Copy each line of the data beneath in which the word "containing" appears.
Recorded data: Begin
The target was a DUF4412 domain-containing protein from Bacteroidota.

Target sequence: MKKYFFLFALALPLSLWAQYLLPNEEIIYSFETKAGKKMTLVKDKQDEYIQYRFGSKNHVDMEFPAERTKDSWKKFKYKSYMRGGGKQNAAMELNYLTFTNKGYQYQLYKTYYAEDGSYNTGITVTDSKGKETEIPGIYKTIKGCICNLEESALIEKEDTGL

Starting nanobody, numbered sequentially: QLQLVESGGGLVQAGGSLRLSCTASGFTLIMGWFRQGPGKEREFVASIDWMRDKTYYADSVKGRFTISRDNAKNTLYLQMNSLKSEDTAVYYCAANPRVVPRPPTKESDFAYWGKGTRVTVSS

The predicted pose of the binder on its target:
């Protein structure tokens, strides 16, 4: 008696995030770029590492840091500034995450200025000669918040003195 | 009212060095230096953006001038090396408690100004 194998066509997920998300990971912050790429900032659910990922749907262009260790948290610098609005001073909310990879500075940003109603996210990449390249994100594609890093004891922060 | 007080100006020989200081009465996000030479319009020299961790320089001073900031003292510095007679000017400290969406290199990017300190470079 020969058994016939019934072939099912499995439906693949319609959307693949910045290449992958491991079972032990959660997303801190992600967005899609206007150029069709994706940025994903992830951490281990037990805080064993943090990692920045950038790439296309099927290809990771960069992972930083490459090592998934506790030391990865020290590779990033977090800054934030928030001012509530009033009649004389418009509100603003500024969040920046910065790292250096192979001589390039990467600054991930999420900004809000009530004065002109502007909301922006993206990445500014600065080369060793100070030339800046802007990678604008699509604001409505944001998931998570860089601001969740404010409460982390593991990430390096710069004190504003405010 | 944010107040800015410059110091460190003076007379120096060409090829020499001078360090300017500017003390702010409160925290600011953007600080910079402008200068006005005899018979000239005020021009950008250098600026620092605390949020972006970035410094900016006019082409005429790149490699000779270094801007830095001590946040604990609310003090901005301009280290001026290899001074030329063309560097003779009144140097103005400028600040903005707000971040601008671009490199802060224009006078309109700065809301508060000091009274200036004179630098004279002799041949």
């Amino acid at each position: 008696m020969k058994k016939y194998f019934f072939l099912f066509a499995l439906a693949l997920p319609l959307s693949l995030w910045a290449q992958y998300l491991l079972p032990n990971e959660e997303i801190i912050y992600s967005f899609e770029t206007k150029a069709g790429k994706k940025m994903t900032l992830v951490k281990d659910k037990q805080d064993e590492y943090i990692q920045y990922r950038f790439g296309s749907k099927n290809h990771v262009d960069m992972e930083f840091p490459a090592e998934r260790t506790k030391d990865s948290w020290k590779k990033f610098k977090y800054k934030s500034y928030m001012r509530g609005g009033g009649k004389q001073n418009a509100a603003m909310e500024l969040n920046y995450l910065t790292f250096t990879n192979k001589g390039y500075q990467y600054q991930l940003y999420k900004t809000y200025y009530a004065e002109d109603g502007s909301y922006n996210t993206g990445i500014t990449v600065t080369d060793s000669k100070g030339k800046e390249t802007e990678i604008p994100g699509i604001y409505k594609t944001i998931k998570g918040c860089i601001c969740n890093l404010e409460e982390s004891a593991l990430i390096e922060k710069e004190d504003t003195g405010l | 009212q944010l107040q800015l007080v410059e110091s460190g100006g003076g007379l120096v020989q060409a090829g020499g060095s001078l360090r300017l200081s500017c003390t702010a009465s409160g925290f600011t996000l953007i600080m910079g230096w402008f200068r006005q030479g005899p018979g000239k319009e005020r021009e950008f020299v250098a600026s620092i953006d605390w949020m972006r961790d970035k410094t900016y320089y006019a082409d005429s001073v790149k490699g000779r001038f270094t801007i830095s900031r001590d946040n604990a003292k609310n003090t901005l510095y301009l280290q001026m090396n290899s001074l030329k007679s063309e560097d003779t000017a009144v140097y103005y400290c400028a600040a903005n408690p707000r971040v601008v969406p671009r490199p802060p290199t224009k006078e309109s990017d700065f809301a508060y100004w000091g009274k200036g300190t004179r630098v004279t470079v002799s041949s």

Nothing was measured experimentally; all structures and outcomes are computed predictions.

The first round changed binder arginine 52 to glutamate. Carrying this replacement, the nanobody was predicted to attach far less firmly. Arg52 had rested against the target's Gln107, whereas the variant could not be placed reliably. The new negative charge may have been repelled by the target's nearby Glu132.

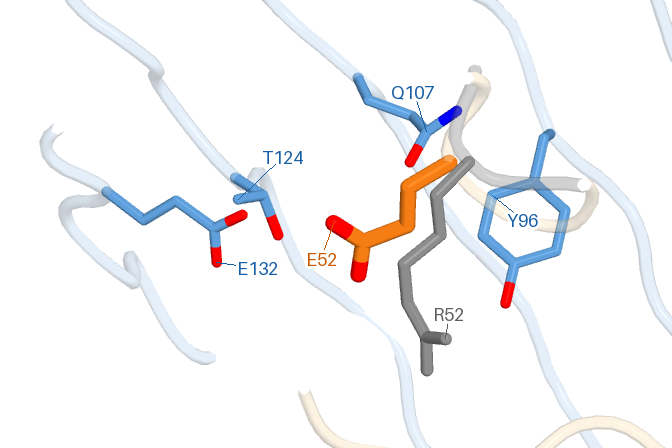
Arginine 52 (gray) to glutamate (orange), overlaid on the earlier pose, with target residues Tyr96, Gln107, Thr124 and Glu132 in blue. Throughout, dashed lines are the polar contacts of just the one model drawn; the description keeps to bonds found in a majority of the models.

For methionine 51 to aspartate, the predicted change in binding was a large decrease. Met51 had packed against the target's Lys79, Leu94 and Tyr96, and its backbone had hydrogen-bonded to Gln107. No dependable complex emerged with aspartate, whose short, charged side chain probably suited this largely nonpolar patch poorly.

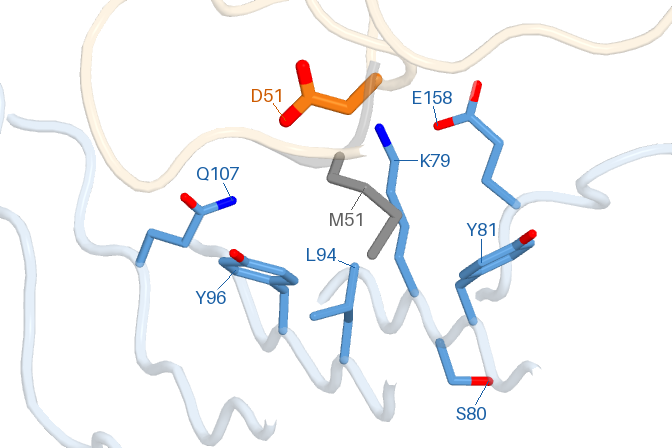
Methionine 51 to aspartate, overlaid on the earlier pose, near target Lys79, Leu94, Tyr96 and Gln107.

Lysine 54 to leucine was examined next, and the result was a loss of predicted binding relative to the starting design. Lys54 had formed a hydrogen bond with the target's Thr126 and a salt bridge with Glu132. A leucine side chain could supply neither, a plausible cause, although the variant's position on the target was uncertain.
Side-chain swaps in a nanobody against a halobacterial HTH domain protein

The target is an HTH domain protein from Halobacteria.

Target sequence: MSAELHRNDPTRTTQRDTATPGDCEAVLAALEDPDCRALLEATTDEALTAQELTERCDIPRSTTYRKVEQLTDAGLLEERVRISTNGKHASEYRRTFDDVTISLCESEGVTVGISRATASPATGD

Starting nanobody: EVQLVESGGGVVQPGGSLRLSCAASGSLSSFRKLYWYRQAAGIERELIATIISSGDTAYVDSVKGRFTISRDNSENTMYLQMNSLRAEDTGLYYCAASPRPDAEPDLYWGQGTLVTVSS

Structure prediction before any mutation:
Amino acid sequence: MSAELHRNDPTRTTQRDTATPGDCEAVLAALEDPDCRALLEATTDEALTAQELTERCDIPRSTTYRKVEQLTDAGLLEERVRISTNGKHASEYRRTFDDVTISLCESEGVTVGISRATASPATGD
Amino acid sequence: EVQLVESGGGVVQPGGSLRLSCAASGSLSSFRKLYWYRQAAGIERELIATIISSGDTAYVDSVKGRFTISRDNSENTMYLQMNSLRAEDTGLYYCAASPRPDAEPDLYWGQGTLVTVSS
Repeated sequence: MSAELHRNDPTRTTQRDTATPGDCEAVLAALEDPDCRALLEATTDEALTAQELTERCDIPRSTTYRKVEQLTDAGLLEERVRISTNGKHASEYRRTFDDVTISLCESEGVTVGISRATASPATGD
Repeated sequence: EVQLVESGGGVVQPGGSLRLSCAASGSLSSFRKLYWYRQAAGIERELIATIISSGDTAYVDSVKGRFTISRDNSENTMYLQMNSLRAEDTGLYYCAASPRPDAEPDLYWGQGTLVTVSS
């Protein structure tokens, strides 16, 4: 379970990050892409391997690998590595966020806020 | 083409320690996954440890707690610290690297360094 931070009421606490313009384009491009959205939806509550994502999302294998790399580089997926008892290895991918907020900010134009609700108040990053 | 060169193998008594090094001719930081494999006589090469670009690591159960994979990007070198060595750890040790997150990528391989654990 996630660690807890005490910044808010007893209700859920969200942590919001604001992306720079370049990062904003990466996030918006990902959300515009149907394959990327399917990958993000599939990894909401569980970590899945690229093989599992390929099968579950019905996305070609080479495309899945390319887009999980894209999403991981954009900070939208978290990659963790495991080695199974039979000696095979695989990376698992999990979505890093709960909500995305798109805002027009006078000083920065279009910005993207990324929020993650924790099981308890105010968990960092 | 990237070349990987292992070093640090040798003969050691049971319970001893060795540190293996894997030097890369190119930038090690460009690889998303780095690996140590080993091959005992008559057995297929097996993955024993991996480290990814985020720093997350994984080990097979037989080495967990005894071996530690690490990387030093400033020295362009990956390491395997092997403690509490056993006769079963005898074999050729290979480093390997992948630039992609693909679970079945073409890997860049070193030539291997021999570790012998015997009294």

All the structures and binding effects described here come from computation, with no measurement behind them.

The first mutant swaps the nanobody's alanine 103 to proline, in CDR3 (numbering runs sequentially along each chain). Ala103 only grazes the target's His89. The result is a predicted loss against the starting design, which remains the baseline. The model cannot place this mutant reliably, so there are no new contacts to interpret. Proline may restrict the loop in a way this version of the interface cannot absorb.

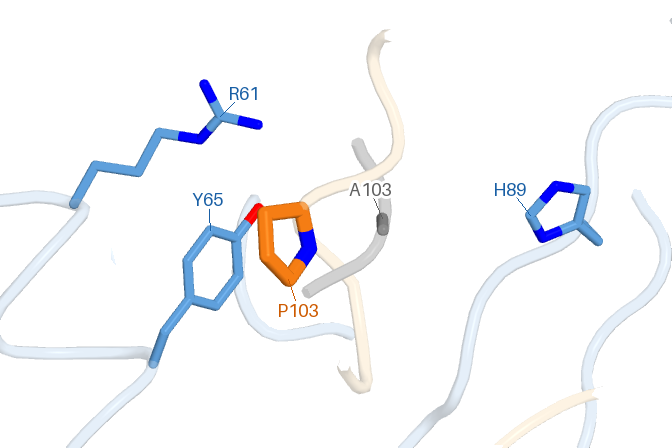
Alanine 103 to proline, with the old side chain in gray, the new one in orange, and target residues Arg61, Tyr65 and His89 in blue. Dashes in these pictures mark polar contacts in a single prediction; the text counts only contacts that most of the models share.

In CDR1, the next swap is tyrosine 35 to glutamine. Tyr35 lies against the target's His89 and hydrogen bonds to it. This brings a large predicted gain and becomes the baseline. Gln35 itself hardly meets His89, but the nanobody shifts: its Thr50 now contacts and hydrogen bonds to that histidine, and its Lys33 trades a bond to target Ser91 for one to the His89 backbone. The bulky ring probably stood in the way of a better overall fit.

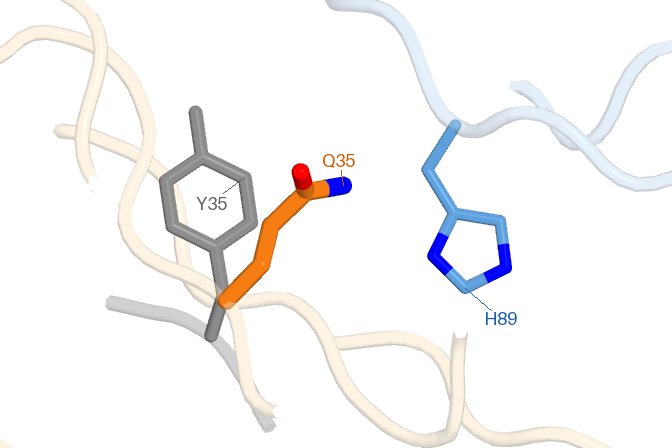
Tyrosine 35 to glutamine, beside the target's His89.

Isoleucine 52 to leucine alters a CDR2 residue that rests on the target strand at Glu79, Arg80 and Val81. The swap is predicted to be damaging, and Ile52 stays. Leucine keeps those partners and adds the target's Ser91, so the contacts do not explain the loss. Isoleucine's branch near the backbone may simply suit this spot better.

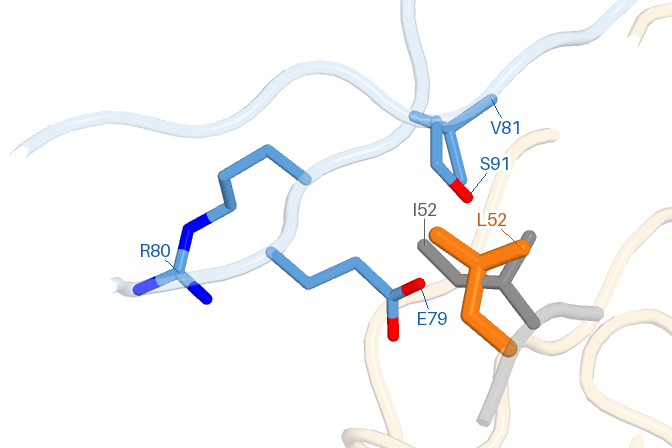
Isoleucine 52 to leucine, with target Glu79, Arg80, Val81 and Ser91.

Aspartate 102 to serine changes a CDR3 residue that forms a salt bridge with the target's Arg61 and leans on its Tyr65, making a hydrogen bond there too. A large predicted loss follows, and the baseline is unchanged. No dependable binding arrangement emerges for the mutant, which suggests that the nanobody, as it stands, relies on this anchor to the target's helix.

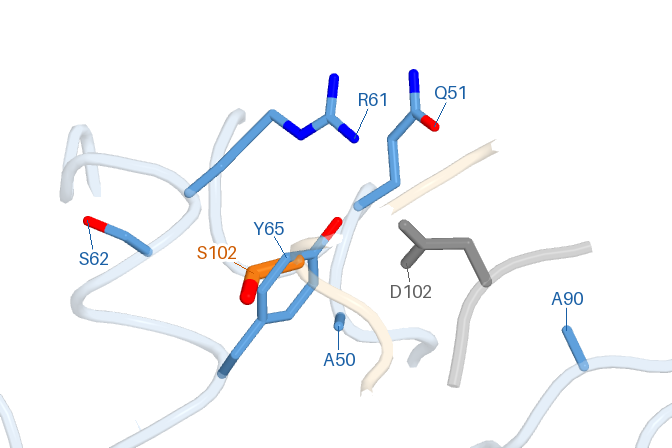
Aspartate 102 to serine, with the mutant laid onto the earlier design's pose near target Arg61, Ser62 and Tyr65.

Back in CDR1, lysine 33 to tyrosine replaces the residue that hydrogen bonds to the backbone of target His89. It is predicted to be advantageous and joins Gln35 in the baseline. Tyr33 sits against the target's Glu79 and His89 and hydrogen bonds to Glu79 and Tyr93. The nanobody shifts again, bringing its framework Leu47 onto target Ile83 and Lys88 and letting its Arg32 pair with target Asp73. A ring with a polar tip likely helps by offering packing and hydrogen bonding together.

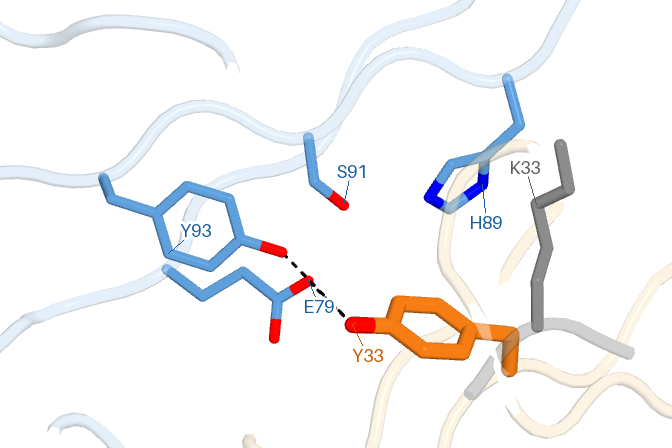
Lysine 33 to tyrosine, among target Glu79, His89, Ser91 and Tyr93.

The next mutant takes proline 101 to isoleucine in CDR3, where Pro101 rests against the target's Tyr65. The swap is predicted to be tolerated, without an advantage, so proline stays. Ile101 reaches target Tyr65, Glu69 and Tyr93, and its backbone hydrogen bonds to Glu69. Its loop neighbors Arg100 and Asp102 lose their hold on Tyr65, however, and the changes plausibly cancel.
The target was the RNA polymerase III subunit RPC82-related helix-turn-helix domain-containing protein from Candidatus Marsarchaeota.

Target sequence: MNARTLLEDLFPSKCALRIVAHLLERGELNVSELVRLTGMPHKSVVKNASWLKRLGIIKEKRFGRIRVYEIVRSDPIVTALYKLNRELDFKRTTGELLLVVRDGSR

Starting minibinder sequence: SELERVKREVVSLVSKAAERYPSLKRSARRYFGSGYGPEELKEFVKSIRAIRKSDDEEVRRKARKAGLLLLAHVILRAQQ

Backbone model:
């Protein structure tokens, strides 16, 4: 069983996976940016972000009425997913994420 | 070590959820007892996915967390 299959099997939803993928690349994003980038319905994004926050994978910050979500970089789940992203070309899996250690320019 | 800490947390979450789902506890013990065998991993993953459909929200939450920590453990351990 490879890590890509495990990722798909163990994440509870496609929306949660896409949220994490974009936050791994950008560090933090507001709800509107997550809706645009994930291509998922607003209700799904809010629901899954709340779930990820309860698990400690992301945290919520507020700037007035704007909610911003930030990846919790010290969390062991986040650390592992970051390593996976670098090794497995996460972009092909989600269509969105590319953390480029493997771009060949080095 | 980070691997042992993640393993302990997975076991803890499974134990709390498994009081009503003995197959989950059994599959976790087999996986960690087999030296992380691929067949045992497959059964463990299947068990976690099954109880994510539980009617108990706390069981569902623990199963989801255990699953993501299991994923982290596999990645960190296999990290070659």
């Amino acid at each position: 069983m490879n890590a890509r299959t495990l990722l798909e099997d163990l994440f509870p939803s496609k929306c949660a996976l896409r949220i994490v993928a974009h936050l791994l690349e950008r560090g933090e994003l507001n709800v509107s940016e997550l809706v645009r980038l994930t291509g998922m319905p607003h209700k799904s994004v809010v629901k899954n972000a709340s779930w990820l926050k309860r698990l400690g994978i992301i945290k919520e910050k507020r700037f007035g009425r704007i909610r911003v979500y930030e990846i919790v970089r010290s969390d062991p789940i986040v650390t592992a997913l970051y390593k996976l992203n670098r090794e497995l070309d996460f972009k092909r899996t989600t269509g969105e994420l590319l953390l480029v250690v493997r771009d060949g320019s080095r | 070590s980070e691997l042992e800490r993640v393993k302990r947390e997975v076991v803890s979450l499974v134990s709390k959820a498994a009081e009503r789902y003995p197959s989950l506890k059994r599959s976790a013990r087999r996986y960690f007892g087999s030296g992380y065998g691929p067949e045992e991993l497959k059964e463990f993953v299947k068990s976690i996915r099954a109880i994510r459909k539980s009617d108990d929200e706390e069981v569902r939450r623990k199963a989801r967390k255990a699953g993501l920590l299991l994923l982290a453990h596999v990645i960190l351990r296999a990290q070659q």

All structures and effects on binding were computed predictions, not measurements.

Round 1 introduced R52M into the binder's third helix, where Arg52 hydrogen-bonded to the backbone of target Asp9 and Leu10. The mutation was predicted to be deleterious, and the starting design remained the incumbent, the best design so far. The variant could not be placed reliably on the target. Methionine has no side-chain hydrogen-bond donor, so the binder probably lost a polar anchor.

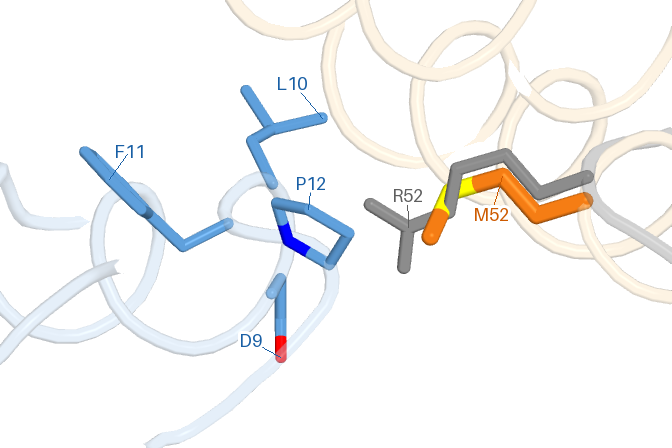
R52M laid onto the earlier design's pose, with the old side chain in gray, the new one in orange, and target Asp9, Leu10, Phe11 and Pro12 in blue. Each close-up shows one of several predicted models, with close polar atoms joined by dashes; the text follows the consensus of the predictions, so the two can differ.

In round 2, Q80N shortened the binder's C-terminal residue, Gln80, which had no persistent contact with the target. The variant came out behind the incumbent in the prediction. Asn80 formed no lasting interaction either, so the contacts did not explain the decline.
Recorded data: End
• Your response
The target was a DUF4412 domain-containing protein from Bacteroidota.
The target was the RNA polymerase III subunit RPC82-related helix-turn-helix domain-containing protein from Candidatus Marsarchaeota.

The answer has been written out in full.